_WHAT THIS TASK INVOLVES_. Every line in the records below between the one holding "The target was a phage" and the one holding "Co-folded model of", inclusive, is to be set down exactly; all other lines are to be left out.

#### DATA ####

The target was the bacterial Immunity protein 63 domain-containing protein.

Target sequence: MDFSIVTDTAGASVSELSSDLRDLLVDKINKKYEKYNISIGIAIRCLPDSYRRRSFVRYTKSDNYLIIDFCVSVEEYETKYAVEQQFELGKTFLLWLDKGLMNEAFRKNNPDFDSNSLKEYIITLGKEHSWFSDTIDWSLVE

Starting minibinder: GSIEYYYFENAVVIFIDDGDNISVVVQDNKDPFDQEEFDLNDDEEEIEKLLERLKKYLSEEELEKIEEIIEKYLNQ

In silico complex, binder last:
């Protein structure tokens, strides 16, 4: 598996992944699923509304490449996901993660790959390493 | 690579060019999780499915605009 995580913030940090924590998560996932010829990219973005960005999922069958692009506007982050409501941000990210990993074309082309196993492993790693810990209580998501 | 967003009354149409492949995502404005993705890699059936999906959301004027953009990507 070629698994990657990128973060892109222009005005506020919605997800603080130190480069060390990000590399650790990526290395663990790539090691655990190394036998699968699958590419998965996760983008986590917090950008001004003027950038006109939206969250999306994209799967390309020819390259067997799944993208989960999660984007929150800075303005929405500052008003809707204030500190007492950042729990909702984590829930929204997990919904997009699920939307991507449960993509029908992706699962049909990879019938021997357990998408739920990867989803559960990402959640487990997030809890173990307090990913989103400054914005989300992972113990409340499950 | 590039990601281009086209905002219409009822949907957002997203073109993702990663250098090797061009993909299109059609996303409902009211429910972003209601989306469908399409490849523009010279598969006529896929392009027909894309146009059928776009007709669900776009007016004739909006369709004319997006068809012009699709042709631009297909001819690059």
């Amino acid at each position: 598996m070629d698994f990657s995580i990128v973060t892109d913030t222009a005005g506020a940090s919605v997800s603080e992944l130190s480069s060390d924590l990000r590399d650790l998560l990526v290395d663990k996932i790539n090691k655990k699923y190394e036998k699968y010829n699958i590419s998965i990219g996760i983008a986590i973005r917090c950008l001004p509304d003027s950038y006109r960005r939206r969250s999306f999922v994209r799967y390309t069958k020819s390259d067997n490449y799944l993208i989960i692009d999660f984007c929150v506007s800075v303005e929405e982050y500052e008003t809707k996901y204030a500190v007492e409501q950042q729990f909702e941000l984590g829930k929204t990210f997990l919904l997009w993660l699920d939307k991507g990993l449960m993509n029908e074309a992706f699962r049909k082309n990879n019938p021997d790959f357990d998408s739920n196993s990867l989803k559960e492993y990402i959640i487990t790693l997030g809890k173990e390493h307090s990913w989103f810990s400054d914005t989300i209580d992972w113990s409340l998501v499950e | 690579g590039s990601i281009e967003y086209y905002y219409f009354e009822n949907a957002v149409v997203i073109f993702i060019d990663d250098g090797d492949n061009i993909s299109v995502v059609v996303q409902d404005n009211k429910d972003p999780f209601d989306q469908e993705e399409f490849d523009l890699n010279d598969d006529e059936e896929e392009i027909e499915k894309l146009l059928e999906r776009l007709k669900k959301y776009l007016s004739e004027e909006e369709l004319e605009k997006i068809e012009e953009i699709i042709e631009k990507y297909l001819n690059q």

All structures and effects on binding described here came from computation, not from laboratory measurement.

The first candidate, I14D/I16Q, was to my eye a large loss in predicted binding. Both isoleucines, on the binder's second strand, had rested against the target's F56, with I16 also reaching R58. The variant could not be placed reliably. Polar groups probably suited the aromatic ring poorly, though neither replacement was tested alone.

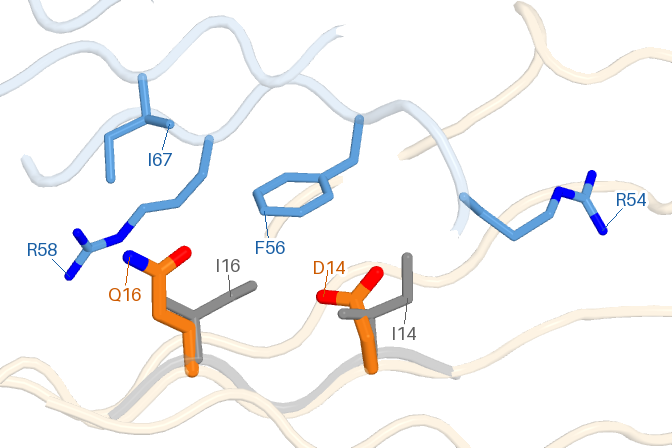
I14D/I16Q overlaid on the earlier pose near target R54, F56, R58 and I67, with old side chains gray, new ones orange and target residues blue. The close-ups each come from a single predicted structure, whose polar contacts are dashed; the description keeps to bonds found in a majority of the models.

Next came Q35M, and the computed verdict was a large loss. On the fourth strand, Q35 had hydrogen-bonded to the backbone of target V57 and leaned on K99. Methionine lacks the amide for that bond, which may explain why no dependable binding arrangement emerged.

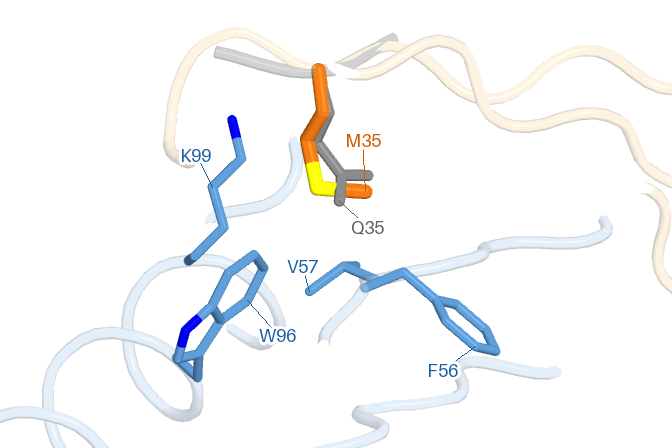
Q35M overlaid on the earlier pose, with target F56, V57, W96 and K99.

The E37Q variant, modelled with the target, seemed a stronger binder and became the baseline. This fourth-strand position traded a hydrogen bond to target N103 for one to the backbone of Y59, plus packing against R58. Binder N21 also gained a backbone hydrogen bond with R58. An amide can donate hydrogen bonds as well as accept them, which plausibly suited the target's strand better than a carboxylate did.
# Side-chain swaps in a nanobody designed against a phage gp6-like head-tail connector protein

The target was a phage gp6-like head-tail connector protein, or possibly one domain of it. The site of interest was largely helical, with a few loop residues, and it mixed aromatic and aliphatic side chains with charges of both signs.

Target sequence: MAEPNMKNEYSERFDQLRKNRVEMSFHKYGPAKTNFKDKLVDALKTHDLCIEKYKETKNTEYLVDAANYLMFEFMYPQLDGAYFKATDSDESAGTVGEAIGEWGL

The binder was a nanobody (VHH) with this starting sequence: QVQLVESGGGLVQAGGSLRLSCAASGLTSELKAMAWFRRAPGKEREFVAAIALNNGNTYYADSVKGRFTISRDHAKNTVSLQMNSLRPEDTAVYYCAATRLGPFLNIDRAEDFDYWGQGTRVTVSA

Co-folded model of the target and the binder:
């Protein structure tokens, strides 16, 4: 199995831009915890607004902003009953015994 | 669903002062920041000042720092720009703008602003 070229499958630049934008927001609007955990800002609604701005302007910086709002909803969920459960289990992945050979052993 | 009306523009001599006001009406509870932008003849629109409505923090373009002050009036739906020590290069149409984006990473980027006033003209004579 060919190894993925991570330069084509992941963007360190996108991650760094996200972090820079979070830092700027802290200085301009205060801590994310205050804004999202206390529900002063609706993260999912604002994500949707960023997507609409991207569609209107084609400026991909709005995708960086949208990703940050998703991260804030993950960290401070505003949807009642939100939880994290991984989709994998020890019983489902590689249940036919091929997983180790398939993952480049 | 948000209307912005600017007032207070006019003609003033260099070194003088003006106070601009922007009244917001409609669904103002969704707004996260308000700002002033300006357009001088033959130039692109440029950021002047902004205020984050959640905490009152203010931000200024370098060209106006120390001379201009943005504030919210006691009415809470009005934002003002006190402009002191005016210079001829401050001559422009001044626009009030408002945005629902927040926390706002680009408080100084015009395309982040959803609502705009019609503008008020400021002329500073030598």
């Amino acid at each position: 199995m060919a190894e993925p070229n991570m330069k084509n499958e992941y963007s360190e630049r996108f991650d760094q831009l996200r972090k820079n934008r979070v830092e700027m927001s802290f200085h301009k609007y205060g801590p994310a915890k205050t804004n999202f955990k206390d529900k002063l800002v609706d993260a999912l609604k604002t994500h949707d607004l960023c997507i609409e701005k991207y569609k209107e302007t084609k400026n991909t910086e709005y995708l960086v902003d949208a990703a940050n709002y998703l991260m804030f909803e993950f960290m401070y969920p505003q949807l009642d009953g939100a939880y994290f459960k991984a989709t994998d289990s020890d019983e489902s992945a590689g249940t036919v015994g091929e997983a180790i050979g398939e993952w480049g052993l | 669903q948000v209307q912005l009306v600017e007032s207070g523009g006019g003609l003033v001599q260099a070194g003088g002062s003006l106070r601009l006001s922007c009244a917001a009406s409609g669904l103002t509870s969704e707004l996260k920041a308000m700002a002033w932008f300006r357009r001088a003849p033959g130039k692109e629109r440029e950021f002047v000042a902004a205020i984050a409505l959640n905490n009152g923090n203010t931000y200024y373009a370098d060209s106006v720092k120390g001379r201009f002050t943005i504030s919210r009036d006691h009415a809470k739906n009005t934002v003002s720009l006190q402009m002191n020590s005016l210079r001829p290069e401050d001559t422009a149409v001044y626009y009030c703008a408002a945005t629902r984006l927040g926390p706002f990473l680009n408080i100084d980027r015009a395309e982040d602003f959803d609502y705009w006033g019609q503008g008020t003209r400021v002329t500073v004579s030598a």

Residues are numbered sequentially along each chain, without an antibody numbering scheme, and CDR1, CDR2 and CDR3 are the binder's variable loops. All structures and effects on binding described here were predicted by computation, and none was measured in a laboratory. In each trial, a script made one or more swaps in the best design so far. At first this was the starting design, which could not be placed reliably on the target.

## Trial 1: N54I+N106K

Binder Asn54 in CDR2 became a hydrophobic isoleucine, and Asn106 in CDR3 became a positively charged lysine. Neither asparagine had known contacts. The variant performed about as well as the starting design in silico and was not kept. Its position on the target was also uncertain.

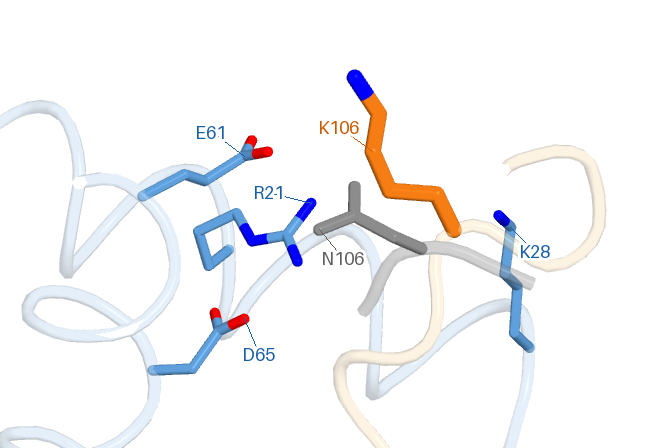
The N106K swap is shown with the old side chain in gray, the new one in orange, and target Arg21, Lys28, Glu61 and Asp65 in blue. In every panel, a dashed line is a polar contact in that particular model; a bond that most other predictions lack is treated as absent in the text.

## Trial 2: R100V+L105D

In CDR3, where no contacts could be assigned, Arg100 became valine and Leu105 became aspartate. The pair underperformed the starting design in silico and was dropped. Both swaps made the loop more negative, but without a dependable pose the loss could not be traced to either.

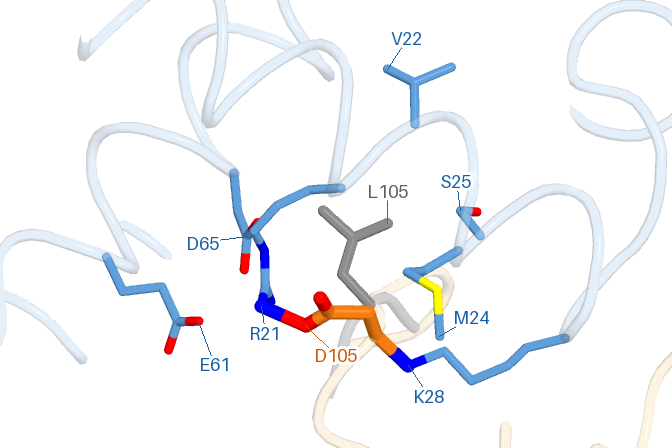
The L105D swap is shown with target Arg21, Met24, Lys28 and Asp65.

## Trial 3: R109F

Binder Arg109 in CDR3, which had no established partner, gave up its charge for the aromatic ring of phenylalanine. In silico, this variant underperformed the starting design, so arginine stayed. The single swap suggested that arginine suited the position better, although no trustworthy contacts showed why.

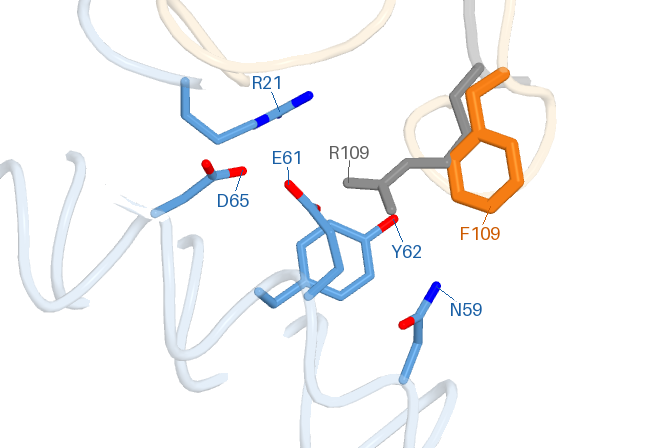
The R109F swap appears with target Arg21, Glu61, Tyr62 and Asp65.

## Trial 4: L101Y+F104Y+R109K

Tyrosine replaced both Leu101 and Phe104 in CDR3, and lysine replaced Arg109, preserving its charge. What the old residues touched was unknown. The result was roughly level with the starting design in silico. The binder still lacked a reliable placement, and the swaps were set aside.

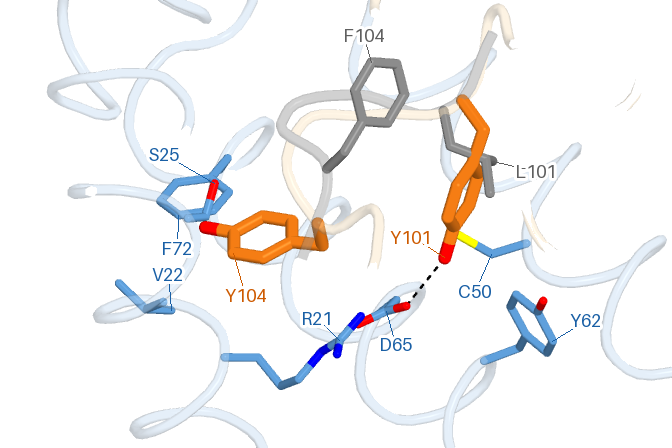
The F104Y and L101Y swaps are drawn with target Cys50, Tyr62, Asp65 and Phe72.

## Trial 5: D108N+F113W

####

_RESULT FOR THIS TASK_.
The target was a phage gp6-like head-tail connector protein, or possibly one domain of it. The site of interest was largely helical, with a few loop residues, and it mixed aromatic and aliphatic side chains with charges of both signs.

Target sequence: MAEPNMKNEYSERFDQLRKNRVEMSFHKYGPAKTNFKDKLVDALKTHDLCIEKYKETKNTEYLVDAANYLMFEFMYPQLDGAYFKATDSDESAGTVGEAIGEWGL

The binder was a nanobody (VHH) with this starting sequence: QVQLVESGGGLVQAGGSLRLSCAASGLTSELKAMAWFRRAPGKEREFVAAIALNNGNTYYADSVKGRFTISRDHAKNTVSLQMNSLRPEDTAVYYCAATRLGPFLNIDRAEDFDYWGQGTRVTVSA

Co-folded model of the target and the binder:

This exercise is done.